* **Work task**
Begin at the first line below and copy each line exactly, ending with the line where "In silico complex, binder" appears.

Stored dataset items
────────────────────

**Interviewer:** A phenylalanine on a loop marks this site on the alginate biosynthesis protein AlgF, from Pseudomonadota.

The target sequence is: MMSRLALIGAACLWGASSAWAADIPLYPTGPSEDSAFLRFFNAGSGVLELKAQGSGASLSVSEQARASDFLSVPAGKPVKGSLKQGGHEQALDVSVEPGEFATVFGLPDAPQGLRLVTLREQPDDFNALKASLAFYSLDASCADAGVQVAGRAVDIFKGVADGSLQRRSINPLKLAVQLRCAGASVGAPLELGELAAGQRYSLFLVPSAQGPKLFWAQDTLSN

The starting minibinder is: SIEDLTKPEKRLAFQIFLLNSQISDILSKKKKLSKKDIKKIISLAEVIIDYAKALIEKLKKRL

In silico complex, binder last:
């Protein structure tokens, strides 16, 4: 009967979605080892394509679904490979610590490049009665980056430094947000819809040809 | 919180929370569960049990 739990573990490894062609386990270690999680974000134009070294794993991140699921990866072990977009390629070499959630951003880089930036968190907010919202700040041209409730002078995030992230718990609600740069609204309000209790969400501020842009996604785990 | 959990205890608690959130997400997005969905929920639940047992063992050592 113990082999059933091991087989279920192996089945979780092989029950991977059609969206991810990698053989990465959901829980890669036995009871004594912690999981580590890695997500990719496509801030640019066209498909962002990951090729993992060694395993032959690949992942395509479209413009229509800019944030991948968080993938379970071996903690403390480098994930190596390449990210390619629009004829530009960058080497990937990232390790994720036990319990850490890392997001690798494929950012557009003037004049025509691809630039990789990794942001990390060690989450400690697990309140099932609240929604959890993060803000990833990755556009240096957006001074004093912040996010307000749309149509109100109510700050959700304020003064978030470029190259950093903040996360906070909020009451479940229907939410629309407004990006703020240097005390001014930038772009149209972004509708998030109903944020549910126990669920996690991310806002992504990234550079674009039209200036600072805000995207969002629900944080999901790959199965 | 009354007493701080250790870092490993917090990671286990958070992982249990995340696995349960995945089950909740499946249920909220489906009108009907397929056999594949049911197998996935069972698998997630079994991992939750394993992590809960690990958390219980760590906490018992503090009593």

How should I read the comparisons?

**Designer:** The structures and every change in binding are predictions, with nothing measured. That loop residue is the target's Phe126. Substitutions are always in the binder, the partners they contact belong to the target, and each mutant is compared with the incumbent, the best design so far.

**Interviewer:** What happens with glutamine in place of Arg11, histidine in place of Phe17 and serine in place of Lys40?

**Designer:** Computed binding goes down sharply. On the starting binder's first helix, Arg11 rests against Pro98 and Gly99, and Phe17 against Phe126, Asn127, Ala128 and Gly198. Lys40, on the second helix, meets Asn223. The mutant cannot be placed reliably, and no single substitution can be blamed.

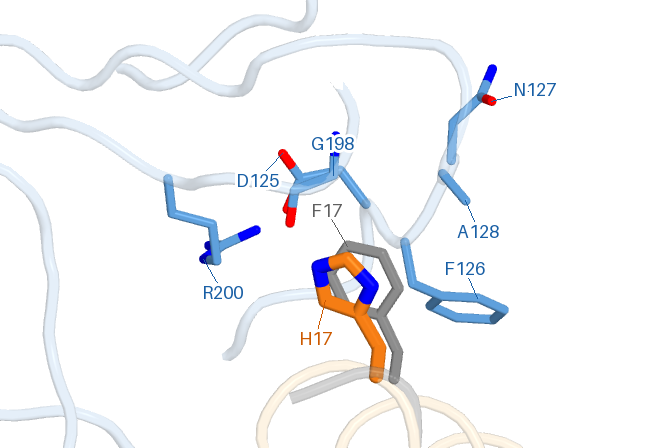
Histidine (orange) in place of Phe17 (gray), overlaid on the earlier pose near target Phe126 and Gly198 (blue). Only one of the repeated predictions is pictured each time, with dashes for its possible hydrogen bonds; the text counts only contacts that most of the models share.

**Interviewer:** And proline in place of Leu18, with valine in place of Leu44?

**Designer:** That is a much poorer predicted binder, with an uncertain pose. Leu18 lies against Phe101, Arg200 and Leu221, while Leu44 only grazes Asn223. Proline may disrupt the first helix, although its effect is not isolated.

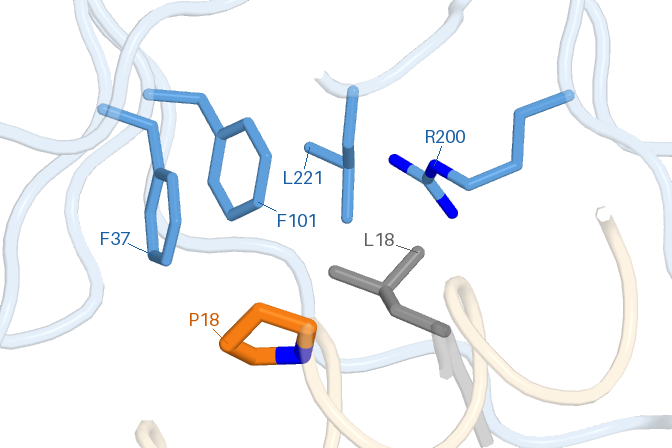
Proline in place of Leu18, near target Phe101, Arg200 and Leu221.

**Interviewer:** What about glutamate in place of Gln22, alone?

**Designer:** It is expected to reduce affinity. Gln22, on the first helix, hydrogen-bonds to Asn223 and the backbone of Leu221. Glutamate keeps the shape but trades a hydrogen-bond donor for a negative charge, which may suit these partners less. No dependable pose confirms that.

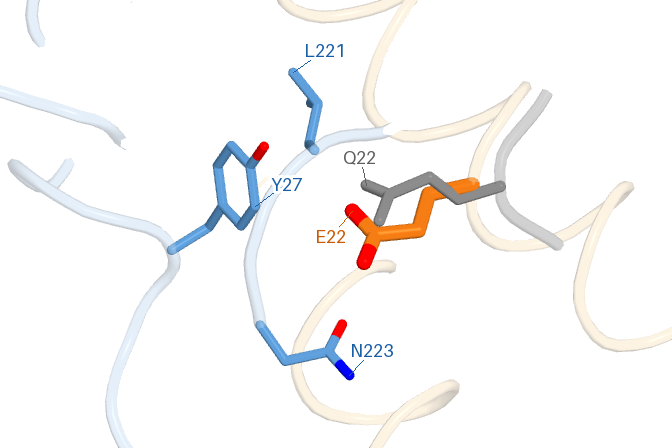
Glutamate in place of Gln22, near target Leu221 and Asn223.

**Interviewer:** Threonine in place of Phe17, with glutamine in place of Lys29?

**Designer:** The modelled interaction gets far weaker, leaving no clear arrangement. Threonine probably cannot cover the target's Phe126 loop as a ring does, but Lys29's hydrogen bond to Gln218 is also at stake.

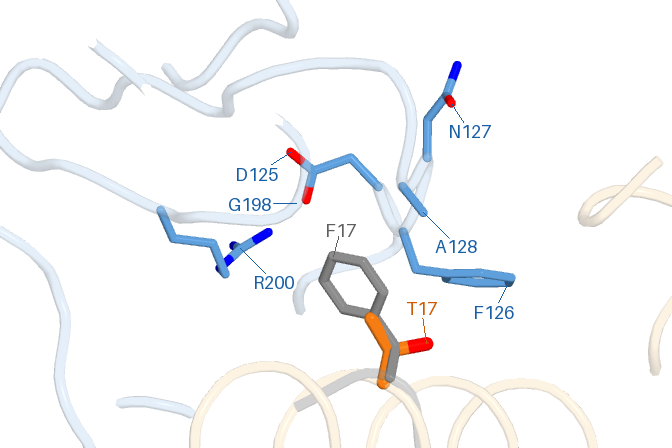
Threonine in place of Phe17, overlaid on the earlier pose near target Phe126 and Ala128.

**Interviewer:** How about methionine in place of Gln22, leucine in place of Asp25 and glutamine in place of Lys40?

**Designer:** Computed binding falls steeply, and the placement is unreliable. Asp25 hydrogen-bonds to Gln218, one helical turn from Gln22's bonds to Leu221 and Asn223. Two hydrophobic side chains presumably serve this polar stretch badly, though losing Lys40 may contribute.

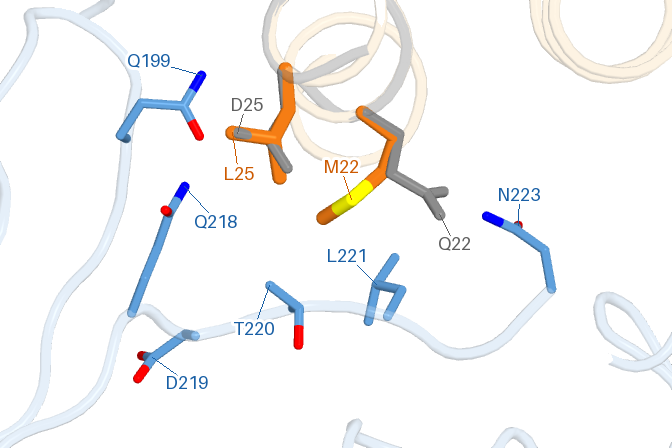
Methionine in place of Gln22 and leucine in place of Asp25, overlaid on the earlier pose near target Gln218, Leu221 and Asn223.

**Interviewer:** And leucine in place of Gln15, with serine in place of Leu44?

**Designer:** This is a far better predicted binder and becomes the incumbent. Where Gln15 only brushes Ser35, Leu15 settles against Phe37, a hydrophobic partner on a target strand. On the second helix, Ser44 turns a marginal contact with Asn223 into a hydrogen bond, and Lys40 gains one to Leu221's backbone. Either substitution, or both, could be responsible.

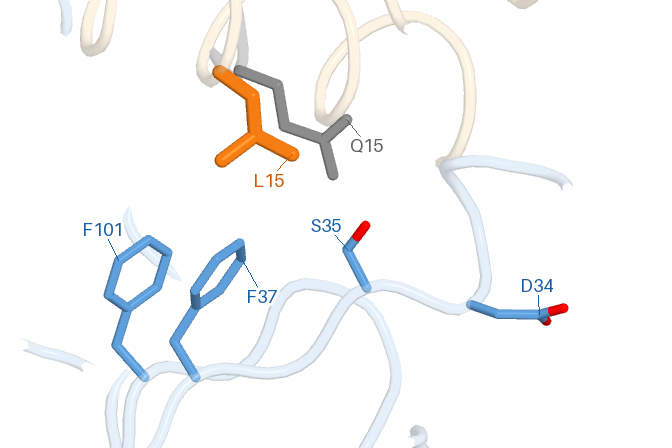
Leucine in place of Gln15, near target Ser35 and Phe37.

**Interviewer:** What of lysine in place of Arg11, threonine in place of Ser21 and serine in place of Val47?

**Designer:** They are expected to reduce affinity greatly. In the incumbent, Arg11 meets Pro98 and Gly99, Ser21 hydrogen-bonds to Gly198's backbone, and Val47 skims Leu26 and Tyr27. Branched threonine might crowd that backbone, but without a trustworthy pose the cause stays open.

────────────────────

* **Solved exercise**
**Interviewer:** A phenylalanine on a loop marks this site on the alginate biosynthesis protein AlgF, from Pseudomonadota.

The target sequence is: MMSRLALIGAACLWGASSAWAADIPLYPTGPSEDSAFLRFFNAGSGVLELKAQGSGASLSVSEQARASDFLSVPAGKPVKGSLKQGGHEQALDVSVEPGEFATVFGLPDAPQGLRLVTLREQPDDFNALKASLAFYSLDASCADAGVQVAGRAVDIFKGVADGSLQRRSINPLKLAVQLRCAGASVGAPLELGELAAGQRYSLFLVPSAQGPKLFWAQDTLSN

The starting minibinder is: SIEDLTKPEKRLAFQIFLLNSQISDILSKKKKLSKKDIKKIISLAEVIIDYAKALIEKLKKRL

In silico complex, binder last:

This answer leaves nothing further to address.